A mucha gente – a muchos españoles – los hispanistas se les antojan raros especímenes amatorios. Enamorarse de la historia de otro país es como haber querido a otra santa madre. Descastados. ¿Cuántos grandes especialistas de la historiografía o las letras inglesas ha parido España?  Muy pocos. Se supone que esta desequilibrada circunstancia es efecto y prueba concluyente de la excepcionalidad española. Servidor tiende a creer lo contrario: son los hispanistas los que erigen la excepcionalidad. Los peores hispanistas son los que más insisten en el carácter excepcional del desarrollo histórico español y del mismo derivan necesariamente un fracaso monumental, irresistible como argumento narrativo, pura emotividad literaturizada.  En los últimos años han salido a la luz nuevos ejemplos de esta memez como, por ejemplo, ese libro testarudamente idiota de Josep Colomer, España: la historia de una frustración.  Por supuesto, en el fondo de esta frustración, para el puigdemotnista Colomer, está Cataluña, siempre maltratada, siempre mártir, no como Irlanda, desde la que Jonathan Swift propuso modestamente, como solución al hambre que arrasaba el país, la entrega de los niños católicos como alimento de los terratenientes ingleses: “Concedo que este alimento será un poco caro, así que convendrá muy bien a la clase de terratenientes, ya que, habiendo devorado a la mayor parte de los padres parecen tener ahora más derechos sobre los hijos”.
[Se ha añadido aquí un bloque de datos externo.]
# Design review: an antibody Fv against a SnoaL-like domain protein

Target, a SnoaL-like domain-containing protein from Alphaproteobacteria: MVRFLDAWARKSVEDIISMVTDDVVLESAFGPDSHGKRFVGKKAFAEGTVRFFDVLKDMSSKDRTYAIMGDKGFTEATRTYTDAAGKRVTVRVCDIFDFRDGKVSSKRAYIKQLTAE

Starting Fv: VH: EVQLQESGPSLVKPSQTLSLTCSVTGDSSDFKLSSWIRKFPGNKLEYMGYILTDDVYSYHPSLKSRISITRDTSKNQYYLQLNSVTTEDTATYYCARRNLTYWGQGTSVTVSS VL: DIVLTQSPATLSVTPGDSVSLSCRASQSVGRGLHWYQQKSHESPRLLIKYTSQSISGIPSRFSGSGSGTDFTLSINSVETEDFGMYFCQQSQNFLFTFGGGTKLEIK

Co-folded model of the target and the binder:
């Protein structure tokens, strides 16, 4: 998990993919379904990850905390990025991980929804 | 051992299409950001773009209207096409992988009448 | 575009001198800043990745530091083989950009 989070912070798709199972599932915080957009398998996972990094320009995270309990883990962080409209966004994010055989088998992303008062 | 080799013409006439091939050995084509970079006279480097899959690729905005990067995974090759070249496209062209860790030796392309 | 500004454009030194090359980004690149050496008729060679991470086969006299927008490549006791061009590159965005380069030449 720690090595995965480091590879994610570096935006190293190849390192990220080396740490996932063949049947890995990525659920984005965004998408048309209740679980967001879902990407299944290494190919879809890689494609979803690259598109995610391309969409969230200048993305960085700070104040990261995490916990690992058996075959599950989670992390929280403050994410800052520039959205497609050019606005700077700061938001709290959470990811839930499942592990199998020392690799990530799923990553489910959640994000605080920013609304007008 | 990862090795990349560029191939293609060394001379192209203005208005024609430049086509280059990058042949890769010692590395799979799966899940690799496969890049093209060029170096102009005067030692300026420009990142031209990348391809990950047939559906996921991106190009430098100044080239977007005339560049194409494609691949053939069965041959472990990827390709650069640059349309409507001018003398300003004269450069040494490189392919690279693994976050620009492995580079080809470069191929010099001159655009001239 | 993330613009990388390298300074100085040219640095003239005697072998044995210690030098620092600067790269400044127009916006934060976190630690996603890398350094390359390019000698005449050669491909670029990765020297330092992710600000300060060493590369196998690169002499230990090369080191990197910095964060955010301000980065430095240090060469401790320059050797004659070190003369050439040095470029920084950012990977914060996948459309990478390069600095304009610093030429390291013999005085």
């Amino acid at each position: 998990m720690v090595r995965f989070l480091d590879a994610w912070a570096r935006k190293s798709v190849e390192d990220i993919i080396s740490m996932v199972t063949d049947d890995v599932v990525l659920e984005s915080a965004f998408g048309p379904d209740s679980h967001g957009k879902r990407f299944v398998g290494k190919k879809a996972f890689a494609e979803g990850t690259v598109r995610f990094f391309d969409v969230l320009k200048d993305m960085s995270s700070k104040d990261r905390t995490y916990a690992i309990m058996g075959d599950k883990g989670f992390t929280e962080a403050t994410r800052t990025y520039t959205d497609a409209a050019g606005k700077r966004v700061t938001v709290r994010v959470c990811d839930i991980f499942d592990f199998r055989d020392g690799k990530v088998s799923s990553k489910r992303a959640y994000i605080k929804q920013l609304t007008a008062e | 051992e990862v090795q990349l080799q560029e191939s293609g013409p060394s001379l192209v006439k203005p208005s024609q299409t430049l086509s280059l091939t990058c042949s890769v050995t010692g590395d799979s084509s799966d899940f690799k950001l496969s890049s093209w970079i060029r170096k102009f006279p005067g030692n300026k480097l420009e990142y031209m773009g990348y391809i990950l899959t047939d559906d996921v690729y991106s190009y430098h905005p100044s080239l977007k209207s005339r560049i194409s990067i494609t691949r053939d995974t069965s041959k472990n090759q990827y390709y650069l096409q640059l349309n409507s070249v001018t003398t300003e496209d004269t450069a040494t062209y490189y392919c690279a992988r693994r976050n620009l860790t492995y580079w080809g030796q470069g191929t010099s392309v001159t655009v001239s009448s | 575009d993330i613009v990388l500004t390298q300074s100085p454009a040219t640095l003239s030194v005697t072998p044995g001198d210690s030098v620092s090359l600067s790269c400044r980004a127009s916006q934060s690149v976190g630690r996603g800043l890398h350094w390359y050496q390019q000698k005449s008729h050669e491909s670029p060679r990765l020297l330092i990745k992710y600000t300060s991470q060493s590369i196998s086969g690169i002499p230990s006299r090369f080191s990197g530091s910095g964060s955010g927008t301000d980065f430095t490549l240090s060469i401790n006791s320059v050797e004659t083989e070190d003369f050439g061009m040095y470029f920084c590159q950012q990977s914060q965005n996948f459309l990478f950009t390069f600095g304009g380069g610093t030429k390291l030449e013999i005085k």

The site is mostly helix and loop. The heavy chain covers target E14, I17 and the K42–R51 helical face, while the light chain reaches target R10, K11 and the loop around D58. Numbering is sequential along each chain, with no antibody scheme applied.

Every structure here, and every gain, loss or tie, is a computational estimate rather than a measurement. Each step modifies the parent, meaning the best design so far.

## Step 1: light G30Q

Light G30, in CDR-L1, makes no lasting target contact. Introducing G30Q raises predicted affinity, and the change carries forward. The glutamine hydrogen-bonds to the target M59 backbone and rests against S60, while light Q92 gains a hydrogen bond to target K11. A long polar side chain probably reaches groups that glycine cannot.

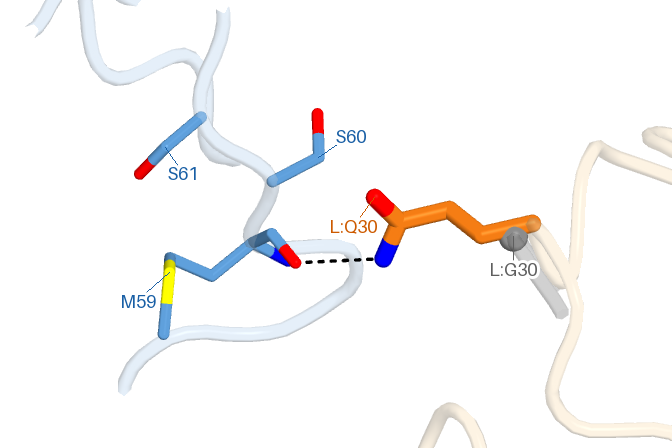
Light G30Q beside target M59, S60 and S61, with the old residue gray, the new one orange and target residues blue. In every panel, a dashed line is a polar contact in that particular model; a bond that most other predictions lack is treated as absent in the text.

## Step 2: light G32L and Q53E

El mayor mito de la historiografía española y de los relatos políticos de voluntad hegemónica es, precisamente, ese excepcionalismo amado por reaccionarios y revolucionarios, por los hijos de la madre adorada o de la madrasta castradora, por apologetas de una sustancia española intemporal y por los que defienden que España es una fantasmagoría dotada de cierto aparato administrativo que apenas ha existido ni podrá ya existir. Sin la menor intención iconoclasta el profesor John Elliot, que acaba de morir a los 91 años como el hispanista más admirado  incluso entre sus compañeros, desarticuló la pantomima sostenida por unos y otros  y levantando velos mugrientos dejó expuesto a la luz el rostro del pasado. Lo que fue en su heroica y pútrida grandeza y cómo funcionó realmente eso que se ha llamado, con demasiadas prisas, el Imperio Español. El intento y el fracaso de escapar  del callejón sin salida por parte del conde-duque de Olivares. Las relaciones íntimas, complejas y conflictivas del proceso histórico español con el continente europeo: juego de espejos, gestión de oportunidades, ideologías contrapuestas y compartidas.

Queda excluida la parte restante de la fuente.